Fig. 1: Overview of the TRACeR-I platform design scheme.

a. Summary of TCR and TCR-mimicking antibodies with pMHC-binding modes (PDB identifiers in Supplementary Appendix 1). TCRs, white ribbons; antibodies, magenta. Two edge-case TCRs are rendered as tan and purple surfaces. b, TRACeR-II platform. The N-terminal flexible region on TRACeR-II binders is defined as the ARE. The ARE loop and the scaffold form a concave surface for MHC II engagement. c, Comparison of the different peptide conformations and TRACeR (in yellow) orientations on MHC I and II. The bulged conformation of MHC I peptides requires a parallel binding mode while MHC II peptides can be engaged in a perpendicular orientation relative to the MHC. d, Schematic of our TRACeR-I development approach. In step 1, global docking was performed with PatchDock-seeded RifDock (Supplementary Appendix 2).

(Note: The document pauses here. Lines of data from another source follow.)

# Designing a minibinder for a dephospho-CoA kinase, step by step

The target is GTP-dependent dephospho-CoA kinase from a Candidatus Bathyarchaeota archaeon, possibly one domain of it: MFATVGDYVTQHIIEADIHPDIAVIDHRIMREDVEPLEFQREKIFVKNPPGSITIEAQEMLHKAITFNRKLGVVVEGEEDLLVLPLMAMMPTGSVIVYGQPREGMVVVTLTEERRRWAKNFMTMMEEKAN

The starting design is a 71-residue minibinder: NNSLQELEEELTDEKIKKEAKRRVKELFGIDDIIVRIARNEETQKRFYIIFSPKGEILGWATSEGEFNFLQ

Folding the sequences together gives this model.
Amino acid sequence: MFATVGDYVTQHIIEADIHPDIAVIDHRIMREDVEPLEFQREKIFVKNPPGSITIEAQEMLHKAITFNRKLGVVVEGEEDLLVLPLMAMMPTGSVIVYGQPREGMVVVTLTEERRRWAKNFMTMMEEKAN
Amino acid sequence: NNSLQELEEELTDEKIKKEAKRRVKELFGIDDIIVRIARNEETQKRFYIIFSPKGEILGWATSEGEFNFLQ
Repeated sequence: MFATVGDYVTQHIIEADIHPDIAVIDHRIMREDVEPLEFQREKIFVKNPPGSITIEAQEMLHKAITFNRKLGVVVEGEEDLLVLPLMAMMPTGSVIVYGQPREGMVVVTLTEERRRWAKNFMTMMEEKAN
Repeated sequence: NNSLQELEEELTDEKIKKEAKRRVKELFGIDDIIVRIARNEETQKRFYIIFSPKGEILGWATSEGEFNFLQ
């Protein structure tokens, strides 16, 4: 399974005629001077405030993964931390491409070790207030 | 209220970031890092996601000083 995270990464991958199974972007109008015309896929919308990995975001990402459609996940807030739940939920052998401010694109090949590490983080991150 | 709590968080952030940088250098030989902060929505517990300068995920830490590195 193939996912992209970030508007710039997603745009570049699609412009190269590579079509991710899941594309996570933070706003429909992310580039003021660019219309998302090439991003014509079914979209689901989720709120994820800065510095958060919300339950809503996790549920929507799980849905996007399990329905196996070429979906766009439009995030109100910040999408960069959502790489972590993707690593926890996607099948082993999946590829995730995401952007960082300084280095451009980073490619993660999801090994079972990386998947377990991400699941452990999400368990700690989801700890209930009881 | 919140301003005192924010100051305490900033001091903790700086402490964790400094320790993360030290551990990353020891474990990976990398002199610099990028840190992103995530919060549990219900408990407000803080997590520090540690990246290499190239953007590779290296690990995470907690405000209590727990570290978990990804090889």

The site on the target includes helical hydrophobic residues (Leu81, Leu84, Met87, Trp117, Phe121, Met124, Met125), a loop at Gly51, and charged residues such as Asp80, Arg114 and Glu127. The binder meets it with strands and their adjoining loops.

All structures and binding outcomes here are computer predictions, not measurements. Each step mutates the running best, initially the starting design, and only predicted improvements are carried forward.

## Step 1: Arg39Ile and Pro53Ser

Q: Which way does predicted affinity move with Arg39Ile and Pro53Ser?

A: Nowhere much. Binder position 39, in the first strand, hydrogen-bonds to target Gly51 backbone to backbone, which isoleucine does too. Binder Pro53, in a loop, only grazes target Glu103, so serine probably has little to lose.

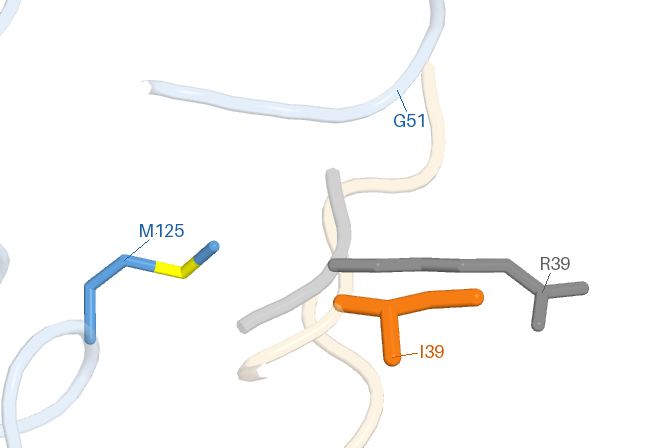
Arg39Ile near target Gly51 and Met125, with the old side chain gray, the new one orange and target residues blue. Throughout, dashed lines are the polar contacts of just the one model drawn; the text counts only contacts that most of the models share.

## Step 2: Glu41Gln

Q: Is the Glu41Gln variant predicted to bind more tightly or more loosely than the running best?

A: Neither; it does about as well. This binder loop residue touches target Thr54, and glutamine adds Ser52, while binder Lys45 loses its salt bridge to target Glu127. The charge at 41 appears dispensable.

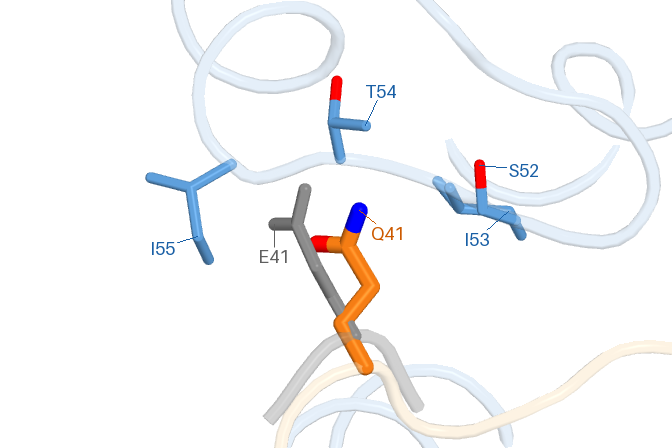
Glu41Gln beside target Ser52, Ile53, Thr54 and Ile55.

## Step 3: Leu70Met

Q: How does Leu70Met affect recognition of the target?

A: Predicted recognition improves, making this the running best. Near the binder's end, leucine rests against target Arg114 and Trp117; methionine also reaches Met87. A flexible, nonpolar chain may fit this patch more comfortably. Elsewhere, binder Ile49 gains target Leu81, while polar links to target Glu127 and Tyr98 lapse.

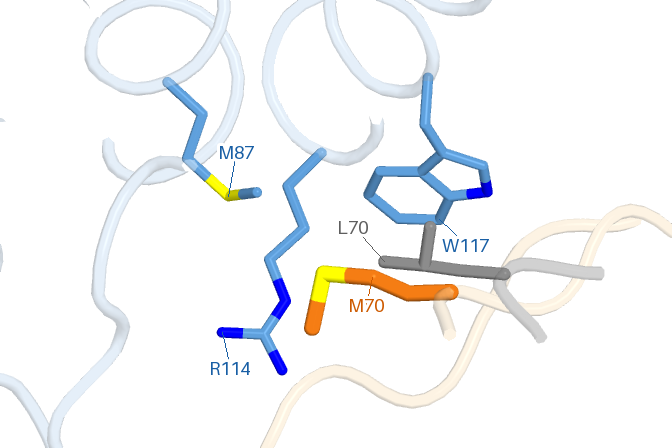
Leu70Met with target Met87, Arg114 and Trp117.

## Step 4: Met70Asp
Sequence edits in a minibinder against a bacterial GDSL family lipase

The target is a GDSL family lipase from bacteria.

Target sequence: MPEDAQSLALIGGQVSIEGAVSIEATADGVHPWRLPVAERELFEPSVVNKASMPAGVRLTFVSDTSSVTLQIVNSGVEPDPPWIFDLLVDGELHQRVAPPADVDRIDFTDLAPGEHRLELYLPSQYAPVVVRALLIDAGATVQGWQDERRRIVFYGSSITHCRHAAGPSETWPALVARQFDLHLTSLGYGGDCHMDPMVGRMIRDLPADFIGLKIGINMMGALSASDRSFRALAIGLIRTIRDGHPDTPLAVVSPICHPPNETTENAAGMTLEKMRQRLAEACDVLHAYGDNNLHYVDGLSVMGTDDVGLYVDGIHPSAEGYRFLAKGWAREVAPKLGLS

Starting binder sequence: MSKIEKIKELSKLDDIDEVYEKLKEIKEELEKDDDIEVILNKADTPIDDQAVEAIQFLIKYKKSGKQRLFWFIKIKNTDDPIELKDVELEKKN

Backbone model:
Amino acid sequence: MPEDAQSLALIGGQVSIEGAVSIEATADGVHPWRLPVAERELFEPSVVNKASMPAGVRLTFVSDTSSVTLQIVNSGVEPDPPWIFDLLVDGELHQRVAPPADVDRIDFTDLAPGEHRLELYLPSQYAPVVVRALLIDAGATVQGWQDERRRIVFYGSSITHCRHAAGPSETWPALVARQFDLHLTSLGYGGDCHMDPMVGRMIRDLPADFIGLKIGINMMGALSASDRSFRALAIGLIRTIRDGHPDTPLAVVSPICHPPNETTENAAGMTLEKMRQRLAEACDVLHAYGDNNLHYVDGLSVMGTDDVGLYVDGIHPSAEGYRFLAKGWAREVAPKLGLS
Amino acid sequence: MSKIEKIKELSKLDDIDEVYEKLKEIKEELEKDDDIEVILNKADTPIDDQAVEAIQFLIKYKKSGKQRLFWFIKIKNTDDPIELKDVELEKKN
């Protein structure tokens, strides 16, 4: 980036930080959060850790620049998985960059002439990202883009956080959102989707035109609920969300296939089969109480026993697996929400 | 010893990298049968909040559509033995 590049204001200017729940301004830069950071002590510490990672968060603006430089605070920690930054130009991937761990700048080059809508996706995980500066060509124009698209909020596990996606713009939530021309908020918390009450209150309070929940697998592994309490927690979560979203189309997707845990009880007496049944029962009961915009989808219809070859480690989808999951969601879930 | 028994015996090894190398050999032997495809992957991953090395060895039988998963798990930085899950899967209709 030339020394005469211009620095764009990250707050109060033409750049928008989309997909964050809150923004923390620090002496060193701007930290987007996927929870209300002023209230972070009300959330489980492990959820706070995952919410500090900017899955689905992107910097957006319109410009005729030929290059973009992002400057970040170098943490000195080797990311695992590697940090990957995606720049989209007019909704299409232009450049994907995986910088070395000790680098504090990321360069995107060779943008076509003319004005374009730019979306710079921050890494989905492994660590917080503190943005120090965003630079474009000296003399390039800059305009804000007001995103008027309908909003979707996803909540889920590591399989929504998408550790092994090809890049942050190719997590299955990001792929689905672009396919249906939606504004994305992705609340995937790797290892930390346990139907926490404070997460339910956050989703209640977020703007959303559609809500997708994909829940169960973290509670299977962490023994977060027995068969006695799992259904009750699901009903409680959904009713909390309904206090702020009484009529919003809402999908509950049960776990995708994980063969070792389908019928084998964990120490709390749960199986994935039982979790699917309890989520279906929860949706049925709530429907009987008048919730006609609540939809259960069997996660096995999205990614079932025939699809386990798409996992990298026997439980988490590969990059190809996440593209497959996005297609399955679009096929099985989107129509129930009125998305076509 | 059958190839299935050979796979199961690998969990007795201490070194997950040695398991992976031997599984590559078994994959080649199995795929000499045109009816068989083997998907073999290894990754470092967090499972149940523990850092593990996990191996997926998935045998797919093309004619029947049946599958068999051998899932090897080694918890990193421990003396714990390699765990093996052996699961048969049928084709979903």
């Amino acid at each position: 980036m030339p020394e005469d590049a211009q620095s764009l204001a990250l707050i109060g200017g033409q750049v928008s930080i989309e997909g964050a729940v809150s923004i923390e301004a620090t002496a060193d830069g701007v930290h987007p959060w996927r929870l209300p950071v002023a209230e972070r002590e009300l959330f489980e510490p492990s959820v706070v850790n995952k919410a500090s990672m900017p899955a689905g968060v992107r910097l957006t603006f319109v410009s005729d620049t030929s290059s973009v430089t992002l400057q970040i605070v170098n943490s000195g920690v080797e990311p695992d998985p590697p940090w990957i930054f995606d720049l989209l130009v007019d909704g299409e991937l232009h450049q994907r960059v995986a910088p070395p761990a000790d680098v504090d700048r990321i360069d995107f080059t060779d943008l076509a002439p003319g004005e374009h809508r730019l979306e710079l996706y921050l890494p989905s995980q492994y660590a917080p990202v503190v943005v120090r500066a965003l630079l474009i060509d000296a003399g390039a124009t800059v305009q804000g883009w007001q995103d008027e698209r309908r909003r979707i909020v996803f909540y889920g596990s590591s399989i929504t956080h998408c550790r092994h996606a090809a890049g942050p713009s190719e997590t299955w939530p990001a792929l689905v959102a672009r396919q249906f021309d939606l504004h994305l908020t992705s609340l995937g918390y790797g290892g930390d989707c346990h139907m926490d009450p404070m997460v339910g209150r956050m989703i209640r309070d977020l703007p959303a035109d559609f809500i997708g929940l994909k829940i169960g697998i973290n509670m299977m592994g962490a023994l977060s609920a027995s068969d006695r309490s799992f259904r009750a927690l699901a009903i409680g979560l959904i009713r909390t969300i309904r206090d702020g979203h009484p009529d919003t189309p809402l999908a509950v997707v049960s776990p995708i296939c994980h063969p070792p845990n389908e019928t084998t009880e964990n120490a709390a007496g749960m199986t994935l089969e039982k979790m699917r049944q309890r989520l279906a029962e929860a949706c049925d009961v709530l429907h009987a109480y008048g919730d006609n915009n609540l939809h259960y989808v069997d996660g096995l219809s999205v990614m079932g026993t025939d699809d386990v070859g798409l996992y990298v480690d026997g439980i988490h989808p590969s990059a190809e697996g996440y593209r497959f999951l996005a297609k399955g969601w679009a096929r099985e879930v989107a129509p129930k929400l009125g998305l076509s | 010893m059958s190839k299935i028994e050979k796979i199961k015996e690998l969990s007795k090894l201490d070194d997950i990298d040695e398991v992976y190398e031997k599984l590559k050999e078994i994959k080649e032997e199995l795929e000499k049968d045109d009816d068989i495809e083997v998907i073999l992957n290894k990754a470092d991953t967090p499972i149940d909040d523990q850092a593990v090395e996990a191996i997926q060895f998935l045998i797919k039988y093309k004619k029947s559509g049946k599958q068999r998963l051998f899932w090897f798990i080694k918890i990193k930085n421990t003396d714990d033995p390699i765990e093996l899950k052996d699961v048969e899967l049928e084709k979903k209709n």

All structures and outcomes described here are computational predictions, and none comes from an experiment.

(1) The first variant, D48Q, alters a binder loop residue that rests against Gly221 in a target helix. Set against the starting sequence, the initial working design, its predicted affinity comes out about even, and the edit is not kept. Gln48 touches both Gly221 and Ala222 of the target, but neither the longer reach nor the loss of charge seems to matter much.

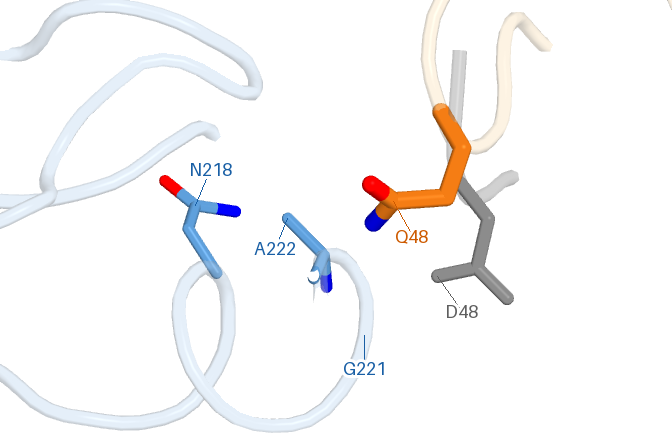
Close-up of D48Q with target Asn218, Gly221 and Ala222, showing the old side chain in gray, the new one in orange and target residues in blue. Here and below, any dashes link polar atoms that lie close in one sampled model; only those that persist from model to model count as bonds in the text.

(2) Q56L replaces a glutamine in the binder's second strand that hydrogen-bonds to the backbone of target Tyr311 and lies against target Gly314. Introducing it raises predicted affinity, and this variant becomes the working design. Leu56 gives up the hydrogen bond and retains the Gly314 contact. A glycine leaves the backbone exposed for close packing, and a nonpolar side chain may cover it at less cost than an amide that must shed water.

In step 2, iterative RosettaDock and FastDesign cycles were performed to generate sequence diversity on the binding interface (Supplementary Appendices 3 and 4). Output models were evaluated by binding energy, binding energy to antigen, shape complementarity, buried unsatisfied hydrogen bonds and contact area (Supplementary Appendix 5). In step 3, the diverse sequence suggested from step 2 was implemented into a combinatorial library (library 1) for screening with FACS. In step 4, library 2 enabled the development of specific TRACeRs for different targets. Peptide-focused MHC I binders bind their cognate antigens but have minimal cross-reactivity with irrelevant pMHCs. Staining concentration, 50 nM tetramer concentration. e, Titration curves of TRACeRs with different monomeric pMHC targets under a concentration range from 0.1 nM to 50 μM. Binding signals are shown as the MFI ± s.d. (n = 3 technical replicates). f, Binding kinetics of TRACeRs determined by BLI. Binding kinetics and fitting quality are summarized in Supplementary Table 2.